The value-driven action taking has created results I love. I am willing to feel what comes up because it's worth it. The feelings of previously interpreted anxiety when I do something new are now a mix of that anxiety with some wonder. The wonder and curiosity of what is on the other side are greater than the urge to quit.
I learned to use my values as a compass to take action in what matters most. My values give me an understanding of my feelings and thoughts. They also help me process my feelings from a place of acceptance and assurance. My values are a guide that shows me where to redirect my thoughts. This process not only helped me to trust and love myself more, but it has also helped me retrain my autopilot thinking and feeling that my past self unintentionally created. This process has led to my physical healing and emotional freedom.
My mind awareness anchored in my values helped me define what mattered most. My life is now along a new trajectory for fulfillment and abundance. I am living the life of my dreams, finally climbing over the wall that separated me from them all along.
HOW TO DEFINE YOUR VALUES
Make a list of 5-8 areas in your life. For me these areas are: health& body, career/vocation, finances, friends & family, significant other, personal growth, home environment, fun & leisure.
In each area of your life, brainstorm what you value. In personal growth, I value self-expression, authenticity, self-love, connection with my intuition, spirituality, journaling, and meditation. In health & body, I value vitality, energy, good sleep, & movement.
In each area of your life, notice or write down ways that you ALREADY connect with these values. Often we miss what we already do well. Recognizing how we already connect with our values helps us to cultivate meaning and purpose with what we do in the present moment and along the journey of our goals and our life.
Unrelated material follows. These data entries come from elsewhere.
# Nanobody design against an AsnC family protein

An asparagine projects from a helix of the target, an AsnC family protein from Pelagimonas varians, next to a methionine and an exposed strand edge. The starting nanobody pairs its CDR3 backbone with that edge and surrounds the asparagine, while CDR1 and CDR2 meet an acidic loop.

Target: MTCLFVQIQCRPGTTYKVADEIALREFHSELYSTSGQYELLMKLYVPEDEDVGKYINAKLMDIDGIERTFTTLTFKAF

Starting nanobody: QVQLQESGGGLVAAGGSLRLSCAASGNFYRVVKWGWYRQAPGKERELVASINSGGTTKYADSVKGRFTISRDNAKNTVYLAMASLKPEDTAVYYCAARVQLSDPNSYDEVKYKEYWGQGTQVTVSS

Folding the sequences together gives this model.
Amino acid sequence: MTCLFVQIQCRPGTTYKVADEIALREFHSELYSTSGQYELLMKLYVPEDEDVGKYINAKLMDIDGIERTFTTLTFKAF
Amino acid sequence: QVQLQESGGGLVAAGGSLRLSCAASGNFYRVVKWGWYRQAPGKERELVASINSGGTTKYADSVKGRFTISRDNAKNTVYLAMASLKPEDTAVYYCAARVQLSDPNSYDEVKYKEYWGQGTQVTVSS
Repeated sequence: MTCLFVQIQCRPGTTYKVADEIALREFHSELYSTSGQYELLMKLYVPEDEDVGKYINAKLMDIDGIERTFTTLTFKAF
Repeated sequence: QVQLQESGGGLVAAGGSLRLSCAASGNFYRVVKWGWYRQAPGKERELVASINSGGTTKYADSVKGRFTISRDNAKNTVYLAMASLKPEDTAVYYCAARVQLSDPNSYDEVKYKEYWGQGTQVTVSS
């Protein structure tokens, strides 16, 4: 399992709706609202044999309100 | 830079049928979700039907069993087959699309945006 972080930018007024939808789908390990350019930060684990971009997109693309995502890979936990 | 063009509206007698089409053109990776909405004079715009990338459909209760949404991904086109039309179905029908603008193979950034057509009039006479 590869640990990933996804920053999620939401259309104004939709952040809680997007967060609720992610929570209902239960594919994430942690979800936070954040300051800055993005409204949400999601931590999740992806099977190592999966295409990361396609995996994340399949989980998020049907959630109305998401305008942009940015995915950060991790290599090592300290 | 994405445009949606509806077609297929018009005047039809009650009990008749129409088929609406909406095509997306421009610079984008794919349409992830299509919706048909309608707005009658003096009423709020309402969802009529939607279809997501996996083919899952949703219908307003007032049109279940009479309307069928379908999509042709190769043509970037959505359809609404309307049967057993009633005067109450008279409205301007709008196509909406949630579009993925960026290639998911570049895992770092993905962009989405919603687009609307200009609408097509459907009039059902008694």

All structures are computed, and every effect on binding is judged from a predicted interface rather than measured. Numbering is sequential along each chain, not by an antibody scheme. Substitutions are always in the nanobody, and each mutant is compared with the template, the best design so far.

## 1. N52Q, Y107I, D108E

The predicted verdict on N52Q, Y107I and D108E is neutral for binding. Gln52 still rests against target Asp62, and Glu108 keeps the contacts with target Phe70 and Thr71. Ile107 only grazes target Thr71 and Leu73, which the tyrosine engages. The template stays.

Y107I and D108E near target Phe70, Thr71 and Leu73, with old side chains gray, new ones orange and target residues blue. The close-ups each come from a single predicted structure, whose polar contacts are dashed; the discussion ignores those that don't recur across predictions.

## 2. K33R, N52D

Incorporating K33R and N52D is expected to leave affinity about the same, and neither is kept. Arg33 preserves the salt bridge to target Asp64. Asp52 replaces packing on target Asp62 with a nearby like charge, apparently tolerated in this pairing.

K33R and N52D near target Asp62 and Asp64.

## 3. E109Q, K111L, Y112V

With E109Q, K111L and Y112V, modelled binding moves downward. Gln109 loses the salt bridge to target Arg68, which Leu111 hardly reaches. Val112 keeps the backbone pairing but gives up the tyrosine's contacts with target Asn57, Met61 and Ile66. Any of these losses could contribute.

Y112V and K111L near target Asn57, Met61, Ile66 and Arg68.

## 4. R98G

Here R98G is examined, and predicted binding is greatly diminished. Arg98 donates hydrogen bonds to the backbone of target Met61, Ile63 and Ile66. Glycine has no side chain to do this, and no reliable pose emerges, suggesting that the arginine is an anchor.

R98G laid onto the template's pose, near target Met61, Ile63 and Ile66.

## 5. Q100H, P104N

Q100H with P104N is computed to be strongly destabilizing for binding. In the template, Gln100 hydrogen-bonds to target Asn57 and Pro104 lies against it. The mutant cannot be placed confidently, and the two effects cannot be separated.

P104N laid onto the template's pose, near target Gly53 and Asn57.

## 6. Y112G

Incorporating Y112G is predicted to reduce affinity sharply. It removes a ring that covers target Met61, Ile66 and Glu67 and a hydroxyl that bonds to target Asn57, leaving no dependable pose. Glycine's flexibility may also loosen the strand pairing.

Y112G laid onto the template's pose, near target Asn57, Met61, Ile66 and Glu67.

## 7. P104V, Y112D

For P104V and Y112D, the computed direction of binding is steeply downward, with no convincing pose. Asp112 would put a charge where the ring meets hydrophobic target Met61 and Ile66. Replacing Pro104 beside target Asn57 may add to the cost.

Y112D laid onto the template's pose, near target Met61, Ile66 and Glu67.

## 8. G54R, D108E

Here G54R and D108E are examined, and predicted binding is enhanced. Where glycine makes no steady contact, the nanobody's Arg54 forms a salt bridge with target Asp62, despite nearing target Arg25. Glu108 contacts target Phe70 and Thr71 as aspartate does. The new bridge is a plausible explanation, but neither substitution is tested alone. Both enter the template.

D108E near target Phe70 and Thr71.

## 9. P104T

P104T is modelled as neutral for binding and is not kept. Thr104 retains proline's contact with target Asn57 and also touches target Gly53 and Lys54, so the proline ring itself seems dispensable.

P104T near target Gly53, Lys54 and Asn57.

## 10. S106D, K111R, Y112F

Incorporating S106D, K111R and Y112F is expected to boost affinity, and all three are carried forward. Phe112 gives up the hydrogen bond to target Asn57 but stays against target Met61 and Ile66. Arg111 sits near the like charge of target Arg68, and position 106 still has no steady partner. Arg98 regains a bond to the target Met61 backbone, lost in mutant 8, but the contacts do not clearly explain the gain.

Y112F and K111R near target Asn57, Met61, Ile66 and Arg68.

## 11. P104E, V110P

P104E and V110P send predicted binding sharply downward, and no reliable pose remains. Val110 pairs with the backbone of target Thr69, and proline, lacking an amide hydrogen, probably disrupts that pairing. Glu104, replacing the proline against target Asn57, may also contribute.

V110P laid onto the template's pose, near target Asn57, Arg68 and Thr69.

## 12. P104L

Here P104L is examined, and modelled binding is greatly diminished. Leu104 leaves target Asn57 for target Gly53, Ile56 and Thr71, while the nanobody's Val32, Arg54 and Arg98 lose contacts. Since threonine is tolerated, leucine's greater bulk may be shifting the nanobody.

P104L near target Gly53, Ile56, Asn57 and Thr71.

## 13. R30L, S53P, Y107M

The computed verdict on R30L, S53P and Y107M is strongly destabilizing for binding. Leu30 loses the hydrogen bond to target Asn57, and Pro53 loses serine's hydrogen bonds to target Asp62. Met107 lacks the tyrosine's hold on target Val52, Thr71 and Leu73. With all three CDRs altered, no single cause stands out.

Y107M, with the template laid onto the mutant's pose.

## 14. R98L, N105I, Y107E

Now, write down many new ways you can connect with your values in each area. This is the part of my life areas where I detail the activities I can do to connect more deeply with my values. If, for example, in my health I value vitality, an action step I take is to listen to my body. If the body is tired, I don't over run it. Another action step I took during my healing journey was to nap when needed, without guilt. Now, for vitality, I do things that lift my spirit, like going on hikes, yoga, cleaning the car, play board games, or travel.
As you write your actions, you will see that actions also interconnect with other areas of you life. Playing board games and travel enhance me vitality (area of health in my life) and also cultivates relationships, a value I have for family, friends, and significant other. In both playing board games and travel, I am also having fun, another area of my life I want to cultivate. Value-focused action creates a ripple effect in our life as a whole.
You can get a step-by-step walk-through to defining what matters most to you. See what a difference your everyday life can be when you have a value-focused life.
Writing my values in every area of my life helped me to decide what was most important to me. I discovered what I REALLY enjoyed. I had a compass for what I wanted to do in life with meaning and purpose. If it were not for living a value-focused life in travel and friendship, I would have been limited by discomfort and fear of trying anything new and unfamiliar. I would not have taken my trip to Seattle. Little did I know then that I was cultivating the practice of living a life I love.
Defining my values has given me a compass, a true north for decision making, feeling calm in the storms of life, and experiencing deeper connections with myself and others. My values help me create a fulfilled life: mind, body, and spirit.